==== PROVIDED ENTRIES
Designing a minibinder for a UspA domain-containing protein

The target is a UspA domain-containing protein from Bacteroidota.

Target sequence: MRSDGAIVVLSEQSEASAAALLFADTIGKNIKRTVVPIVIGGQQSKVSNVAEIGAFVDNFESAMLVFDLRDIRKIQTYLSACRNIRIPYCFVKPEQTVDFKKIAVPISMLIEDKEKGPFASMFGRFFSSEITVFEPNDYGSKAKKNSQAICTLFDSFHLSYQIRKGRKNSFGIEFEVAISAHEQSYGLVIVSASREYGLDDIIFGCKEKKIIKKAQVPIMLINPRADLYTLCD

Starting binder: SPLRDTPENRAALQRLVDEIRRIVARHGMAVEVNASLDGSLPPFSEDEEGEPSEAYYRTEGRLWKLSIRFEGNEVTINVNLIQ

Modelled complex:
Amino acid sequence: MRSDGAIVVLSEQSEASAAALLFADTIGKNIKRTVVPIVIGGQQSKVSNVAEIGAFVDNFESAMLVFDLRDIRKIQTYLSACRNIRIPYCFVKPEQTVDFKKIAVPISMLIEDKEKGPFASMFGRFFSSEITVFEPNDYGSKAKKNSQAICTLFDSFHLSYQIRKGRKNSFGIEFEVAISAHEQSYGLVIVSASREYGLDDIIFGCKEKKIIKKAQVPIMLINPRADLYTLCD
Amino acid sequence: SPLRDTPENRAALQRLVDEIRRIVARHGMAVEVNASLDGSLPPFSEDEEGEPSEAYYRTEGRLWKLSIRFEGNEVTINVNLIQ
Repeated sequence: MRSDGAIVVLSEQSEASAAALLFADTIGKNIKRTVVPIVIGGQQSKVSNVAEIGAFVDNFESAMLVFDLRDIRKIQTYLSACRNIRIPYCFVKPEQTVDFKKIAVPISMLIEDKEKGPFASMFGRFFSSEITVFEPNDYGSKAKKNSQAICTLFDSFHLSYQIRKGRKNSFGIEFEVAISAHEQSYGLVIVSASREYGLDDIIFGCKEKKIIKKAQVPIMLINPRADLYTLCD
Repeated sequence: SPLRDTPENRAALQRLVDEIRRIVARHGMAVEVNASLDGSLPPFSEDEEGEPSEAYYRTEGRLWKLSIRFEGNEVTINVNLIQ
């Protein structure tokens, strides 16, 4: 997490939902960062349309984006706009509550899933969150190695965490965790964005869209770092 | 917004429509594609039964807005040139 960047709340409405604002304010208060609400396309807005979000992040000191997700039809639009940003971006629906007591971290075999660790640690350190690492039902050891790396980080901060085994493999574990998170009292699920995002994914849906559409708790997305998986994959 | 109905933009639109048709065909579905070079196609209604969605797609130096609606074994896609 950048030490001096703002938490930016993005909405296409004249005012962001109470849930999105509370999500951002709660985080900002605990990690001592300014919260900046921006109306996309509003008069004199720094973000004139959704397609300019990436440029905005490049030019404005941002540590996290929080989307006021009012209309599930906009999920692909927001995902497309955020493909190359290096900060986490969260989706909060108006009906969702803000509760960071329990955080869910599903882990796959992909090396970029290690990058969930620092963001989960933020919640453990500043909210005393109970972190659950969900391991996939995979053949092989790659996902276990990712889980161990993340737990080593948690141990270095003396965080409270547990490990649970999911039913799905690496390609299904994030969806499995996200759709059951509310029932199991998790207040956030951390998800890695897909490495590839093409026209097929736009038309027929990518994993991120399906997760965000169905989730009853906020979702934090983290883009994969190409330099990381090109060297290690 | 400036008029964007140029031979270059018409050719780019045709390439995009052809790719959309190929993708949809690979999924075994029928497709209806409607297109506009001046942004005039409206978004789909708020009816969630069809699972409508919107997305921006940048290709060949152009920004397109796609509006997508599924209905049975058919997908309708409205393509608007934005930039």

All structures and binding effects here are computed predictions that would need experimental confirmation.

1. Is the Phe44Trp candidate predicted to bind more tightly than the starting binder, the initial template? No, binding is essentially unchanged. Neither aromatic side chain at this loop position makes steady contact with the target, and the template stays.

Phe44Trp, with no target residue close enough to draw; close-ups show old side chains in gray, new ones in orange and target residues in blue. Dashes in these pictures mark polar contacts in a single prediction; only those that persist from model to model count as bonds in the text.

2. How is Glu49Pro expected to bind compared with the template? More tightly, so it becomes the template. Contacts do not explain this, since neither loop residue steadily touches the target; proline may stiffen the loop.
========
◆ **DESCRIPTION OF THE TASK**: After locating the line containing "Phe44Trp, with no", write out that line and all remaining lines of the records exactly, with nothing added.

◆ **ANSWER TO THIS TASK**:
Phe44Trp, with no target residue close enough to draw; close-ups show old side chains in gray, new ones in orange and target residues in blue. Dashes in these pictures mark polar contacts in a single prediction; only those that persist from model to model count as bonds in the text.

2. How is Glu49Pro expected to bind compared with the template? More tightly, so it becomes the template. Contacts do not explain this, since neither loop residue steadily touches the target; proline may stiffen the loop.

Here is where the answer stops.